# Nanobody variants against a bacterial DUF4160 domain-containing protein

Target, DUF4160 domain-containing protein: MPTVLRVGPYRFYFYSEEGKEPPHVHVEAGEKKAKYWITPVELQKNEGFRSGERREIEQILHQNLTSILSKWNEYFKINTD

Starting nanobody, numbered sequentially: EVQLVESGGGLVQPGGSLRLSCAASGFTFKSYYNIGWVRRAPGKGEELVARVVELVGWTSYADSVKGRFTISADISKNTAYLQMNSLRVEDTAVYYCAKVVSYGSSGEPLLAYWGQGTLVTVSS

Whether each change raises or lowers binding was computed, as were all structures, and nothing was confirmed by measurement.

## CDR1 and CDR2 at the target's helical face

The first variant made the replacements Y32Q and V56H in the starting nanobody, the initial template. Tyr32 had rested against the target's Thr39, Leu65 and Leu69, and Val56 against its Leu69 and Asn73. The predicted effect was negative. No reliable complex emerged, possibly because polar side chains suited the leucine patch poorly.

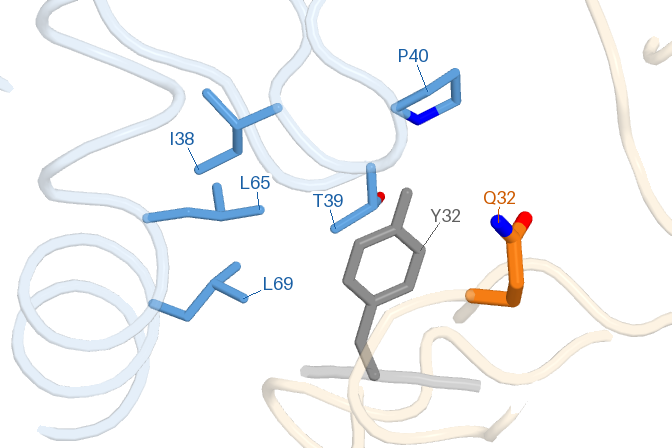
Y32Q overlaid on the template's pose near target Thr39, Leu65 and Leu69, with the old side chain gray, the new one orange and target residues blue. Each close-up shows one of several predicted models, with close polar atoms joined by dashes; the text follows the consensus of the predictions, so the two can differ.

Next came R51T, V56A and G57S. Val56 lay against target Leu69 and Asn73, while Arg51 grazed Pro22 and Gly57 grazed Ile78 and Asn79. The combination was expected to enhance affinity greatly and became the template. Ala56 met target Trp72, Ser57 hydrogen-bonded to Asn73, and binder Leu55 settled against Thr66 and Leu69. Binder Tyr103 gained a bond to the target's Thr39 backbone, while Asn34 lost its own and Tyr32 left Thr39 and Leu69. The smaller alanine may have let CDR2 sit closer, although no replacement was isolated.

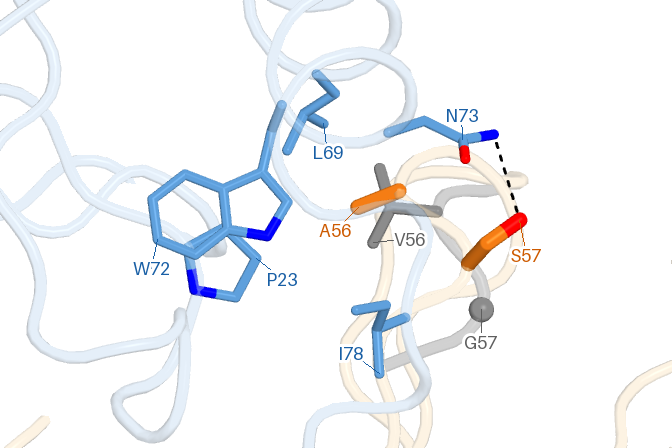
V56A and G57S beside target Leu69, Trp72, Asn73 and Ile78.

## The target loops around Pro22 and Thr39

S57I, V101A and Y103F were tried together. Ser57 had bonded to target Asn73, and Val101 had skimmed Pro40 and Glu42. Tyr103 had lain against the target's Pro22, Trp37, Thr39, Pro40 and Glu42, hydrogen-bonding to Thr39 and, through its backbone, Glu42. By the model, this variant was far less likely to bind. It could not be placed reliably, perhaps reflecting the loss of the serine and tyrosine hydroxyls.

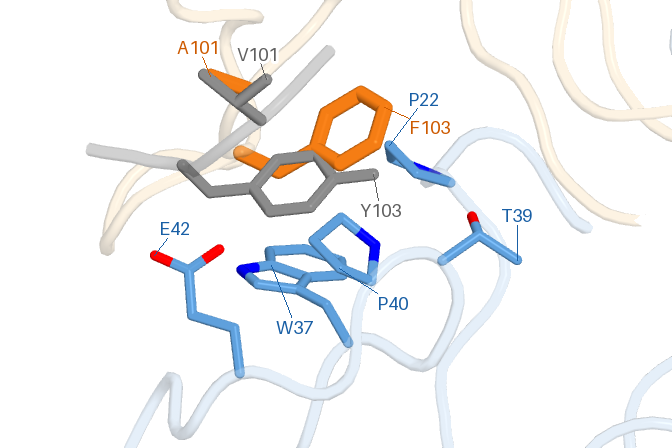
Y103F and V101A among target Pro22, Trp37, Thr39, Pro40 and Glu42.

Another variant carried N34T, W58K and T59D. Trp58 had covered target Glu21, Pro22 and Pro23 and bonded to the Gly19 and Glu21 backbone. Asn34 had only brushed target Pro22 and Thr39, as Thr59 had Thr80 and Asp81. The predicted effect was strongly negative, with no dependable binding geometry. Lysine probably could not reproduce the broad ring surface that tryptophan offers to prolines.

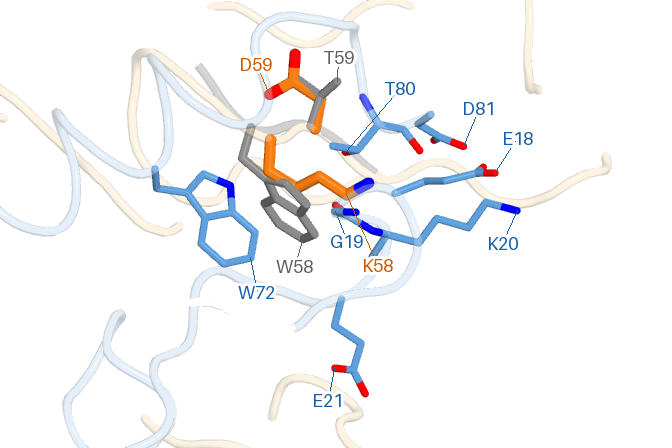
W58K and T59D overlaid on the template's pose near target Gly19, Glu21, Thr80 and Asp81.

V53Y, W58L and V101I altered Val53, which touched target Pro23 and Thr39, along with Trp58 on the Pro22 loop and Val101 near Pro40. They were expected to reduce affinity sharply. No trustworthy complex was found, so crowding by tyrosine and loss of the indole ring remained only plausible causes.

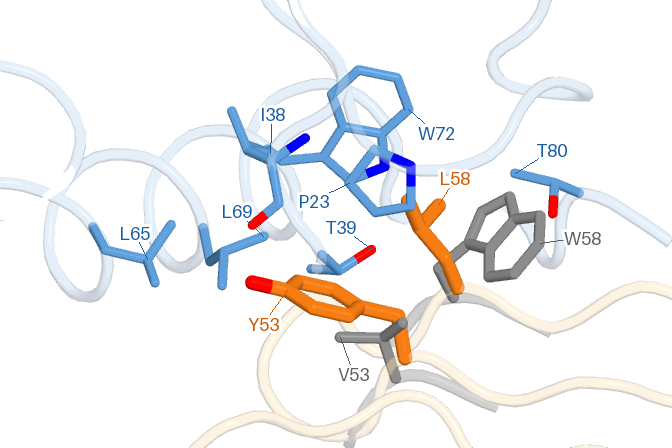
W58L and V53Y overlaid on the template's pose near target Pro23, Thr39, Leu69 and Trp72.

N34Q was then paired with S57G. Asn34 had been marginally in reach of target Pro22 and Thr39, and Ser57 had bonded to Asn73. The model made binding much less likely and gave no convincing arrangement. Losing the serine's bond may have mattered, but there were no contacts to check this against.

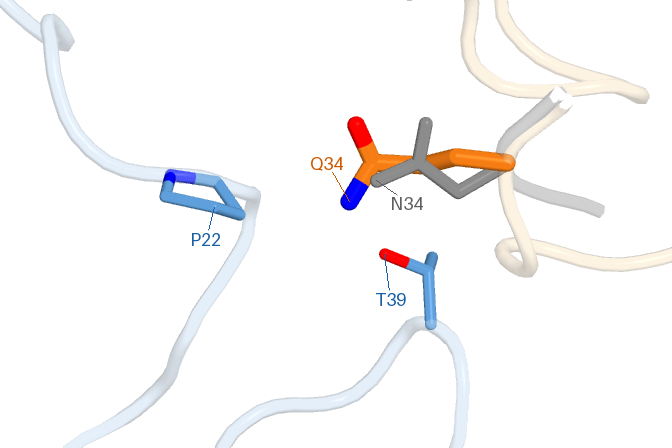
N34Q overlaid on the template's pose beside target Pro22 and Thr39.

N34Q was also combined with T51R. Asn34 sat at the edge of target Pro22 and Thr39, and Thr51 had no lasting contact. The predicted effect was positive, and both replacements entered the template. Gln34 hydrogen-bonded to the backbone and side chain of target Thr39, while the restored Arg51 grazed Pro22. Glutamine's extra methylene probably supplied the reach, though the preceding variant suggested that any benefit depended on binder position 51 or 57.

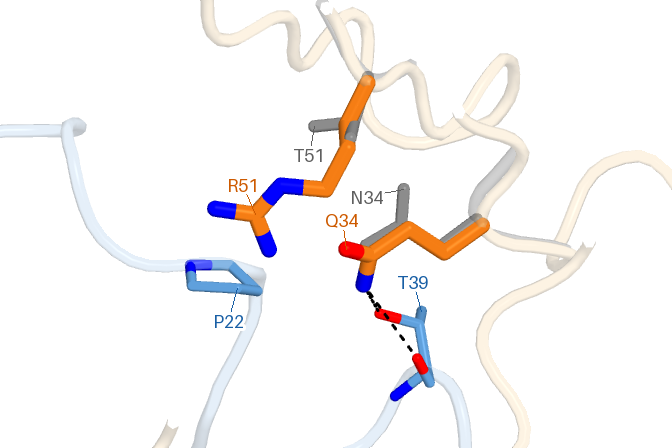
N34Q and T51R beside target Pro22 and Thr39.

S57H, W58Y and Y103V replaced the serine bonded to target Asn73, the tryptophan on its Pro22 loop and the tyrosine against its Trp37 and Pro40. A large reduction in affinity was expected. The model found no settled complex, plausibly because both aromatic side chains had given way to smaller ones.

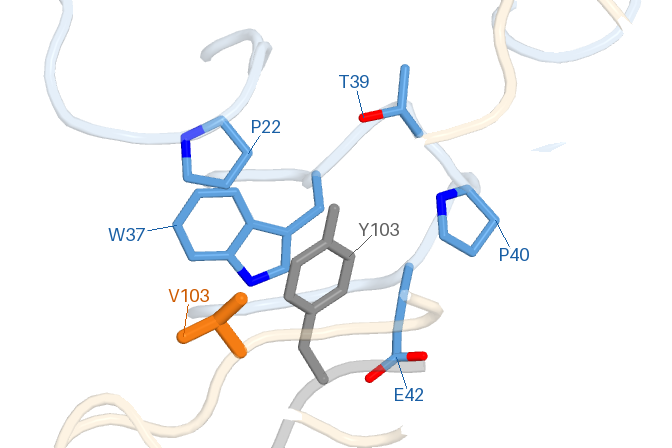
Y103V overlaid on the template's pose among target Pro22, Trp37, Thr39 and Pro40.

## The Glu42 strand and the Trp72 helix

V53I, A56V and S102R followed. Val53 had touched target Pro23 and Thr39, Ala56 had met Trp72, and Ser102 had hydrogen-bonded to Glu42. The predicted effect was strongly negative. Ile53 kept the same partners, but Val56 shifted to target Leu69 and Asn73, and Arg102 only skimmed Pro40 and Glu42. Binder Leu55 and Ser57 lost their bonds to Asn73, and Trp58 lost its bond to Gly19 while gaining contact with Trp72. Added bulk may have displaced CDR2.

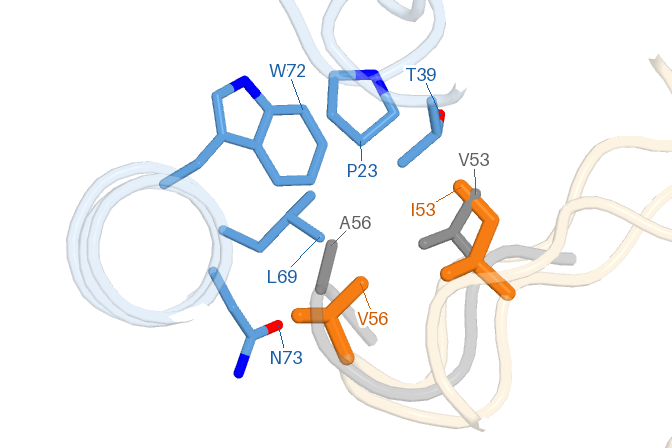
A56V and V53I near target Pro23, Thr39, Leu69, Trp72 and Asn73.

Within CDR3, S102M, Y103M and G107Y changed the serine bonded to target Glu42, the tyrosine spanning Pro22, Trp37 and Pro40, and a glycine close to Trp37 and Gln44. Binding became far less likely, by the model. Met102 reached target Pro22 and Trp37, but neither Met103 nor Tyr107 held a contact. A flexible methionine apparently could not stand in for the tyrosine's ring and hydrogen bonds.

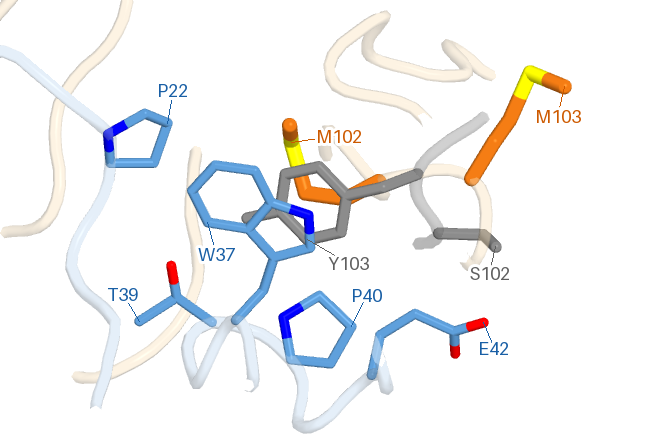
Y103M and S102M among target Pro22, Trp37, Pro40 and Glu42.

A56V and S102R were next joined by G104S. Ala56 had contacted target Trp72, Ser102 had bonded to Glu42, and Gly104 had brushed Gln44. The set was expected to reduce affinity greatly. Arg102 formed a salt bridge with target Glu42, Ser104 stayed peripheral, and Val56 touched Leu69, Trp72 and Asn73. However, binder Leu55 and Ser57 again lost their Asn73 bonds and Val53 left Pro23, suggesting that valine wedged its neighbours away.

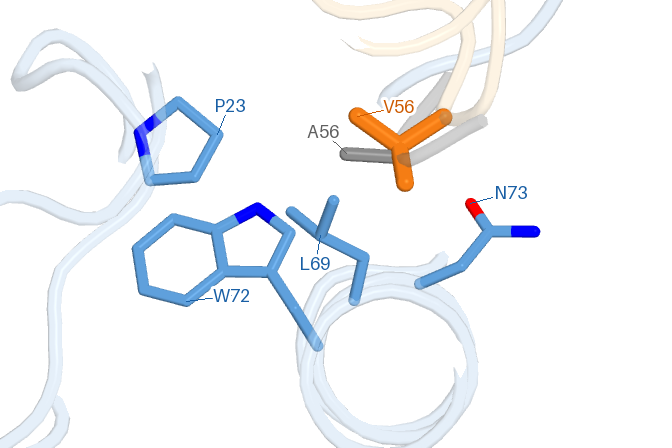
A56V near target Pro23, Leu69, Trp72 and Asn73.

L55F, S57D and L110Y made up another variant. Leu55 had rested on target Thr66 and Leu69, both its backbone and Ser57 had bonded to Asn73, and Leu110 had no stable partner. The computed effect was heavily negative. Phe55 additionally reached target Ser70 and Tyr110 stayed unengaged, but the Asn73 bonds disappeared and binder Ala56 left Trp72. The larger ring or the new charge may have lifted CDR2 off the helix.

| What needs to be done |
Return an exact transcription of the entries above, excluding each image.

| Result of the exercise |
# Nanobody variants against a bacterial DUF4160 domain-containing protein

Target, DUF4160 domain-containing protein: MPTVLRVGPYRFYFYSEEGKEPPHVHVEAGEKKAKYWITPVELQKNEGFRSGERREIEQILHQNLTSILSKWNEYFKINTD

Starting nanobody, numbered sequentially: EVQLVESGGGLVQPGGSLRLSCAASGFTFKSYYNIGWVRRAPGKGEELVARVVELVGWTSYADSVKGRFTISADISKNTAYLQMNSLRVEDTAVYYCAKVVSYGSSGEPLLAYWGQGTLVTVSS

Whether each change raises or lowers binding was computed, as were all structures, and nothing was confirmed by measurement.

## CDR1 and CDR2 at the target's helical face

The first variant made the replacements Y32Q and V56H in the starting nanobody, the initial template. Tyr32 had rested against the target's Thr39, Leu65 and Leu69, and Val56 against its Leu69 and Asn73. The predicted effect was negative. No reliable complex emerged, possibly because polar side chains suited the leucine patch poorly.

Y32Q overlaid on the template's pose near target Thr39, Leu65 and Leu69, with the old side chain gray, the new one orange and target residues blue. Each close-up shows one of several predicted models, with close polar atoms joined by dashes; the text follows the consensus of the predictions, so the two can differ.

Next came R51T, V56A and G57S. Val56 lay against target Leu69 and Asn73, while Arg51 grazed Pro22 and Gly57 grazed Ile78 and Asn79. The combination was expected to enhance affinity greatly and became the template. Ala56 met target Trp72, Ser57 hydrogen-bonded to Asn73, and binder Leu55 settled against Thr66 and Leu69. Binder Tyr103 gained a bond to the target's Thr39 backbone, while Asn34 lost its own and Tyr32 left Thr39 and Leu69. The smaller alanine may have let CDR2 sit closer, although no replacement was isolated.

V56A and G57S beside target Leu69, Trp72, Asn73 and Ile78.

## The target loops around Pro22 and Thr39

S57I, V101A and Y103F were tried together. Ser57 had bonded to target Asn73, and Val101 had skimmed Pro40 and Glu42. Tyr103 had lain against the target's Pro22, Trp37, Thr39, Pro40 and Glu42, hydrogen-bonding to Thr39 and, through its backbone, Glu42. By the model, this variant was far less likely to bind. It could not be placed reliably, perhaps reflecting the loss of the serine and tyrosine hydroxyls.

Y103F and V101A among target Pro22, Trp37, Thr39, Pro40 and Glu42.

Another variant carried N34T, W58K and T59D. Trp58 had covered target Glu21, Pro22 and Pro23 and bonded to the Gly19 and Glu21 backbone. Asn34 had only brushed target Pro22 and Thr39, as Thr59 had Thr80 and Asp81. The predicted effect was strongly negative, with no dependable binding geometry. Lysine probably could not reproduce the broad ring surface that tryptophan offers to prolines.

W58K and T59D overlaid on the template's pose near target Gly19, Glu21, Thr80 and Asp81.

V53Y, W58L and V101I altered Val53, which touched target Pro23 and Thr39, along with Trp58 on the Pro22 loop and Val101 near Pro40. They were expected to reduce affinity sharply. No trustworthy complex was found, so crowding by tyrosine and loss of the indole ring remained only plausible causes.

W58L and V53Y overlaid on the template's pose near target Pro23, Thr39, Leu69 and Trp72.

N34Q was then paired with S57G. Asn34 had been marginally in reach of target Pro22 and Thr39, and Ser57 had bonded to Asn73. The model made binding much less likely and gave no convincing arrangement. Losing the serine's bond may have mattered, but there were no contacts to check this against.

N34Q overlaid on the template's pose beside target Pro22 and Thr39.

N34Q was also combined with T51R. Asn34 sat at the edge of target Pro22 and Thr39, and Thr51 had no lasting contact. The predicted effect was positive, and both replacements entered the template. Gln34 hydrogen-bonded to the backbone and side chain of target Thr39, while the restored Arg51 grazed Pro22. Glutamine's extra methylene probably supplied the reach, though the preceding variant suggested that any benefit depended on binder position 51 or 57.

N34Q and T51R beside target Pro22 and Thr39.

S57H, W58Y and Y103V replaced the serine bonded to target Asn73, the tryptophan on its Pro22 loop and the tyrosine against its Trp37 and Pro40. A large reduction in affinity was expected. The model found no settled complex, plausibly because both aromatic side chains had given way to smaller ones.

Y103V overlaid on the template's pose among target Pro22, Trp37, Thr39 and Pro40.

## The Glu42 strand and the Trp72 helix

V53I, A56V and S102R followed. Val53 had touched target Pro23 and Thr39, Ala56 had met Trp72, and Ser102 had hydrogen-bonded to Glu42. The predicted effect was strongly negative. Ile53 kept the same partners, but Val56 shifted to target Leu69 and Asn73, and Arg102 only skimmed Pro40 and Glu42. Binder Leu55 and Ser57 lost their bonds to Asn73, and Trp58 lost its bond to Gly19 while gaining contact with Trp72. Added bulk may have displaced CDR2.

A56V and V53I near target Pro23, Thr39, Leu69, Trp72 and Asn73.

Within CDR3, S102M, Y103M and G107Y changed the serine bonded to target Glu42, the tyrosine spanning Pro22, Trp37 and Pro40, and a glycine close to Trp37 and Gln44. Binding became far less likely, by the model. Met102 reached target Pro22 and Trp37, but neither Met103 nor Tyr107 held a contact. A flexible methionine apparently could not stand in for the tyrosine's ring and hydrogen bonds.

Y103M and S102M among target Pro22, Trp37, Pro40 and Glu42.

A56V and S102R were next joined by G104S. Ala56 had contacted target Trp72, Ser102 had bonded to Glu42, and Gly104 had brushed Gln44. The set was expected to reduce affinity greatly. Arg102 formed a salt bridge with target Glu42, Ser104 stayed peripheral, and Val56 touched Leu69, Trp72 and Asn73. However, binder Leu55 and Ser57 again lost their Asn73 bonds and Val53 left Pro23, suggesting that valine wedged its neighbours away.

A56V near target Pro23, Leu69, Trp72 and Asn73.

L55F, S57D and L110Y made up another variant. Leu55 had rested on target Thr66 and Leu69, both its backbone and Ser57 had bonded to Asn73, and Leu110 had no stable partner. The computed effect was heavily negative. Phe55 additionally reached target Ser70 and Tyr110 stayed unengaged, but the Asn73 bonds disappeared and binder Ala56 left Trp72. The larger ring or the new charge may have lifted CDR2 off the helix.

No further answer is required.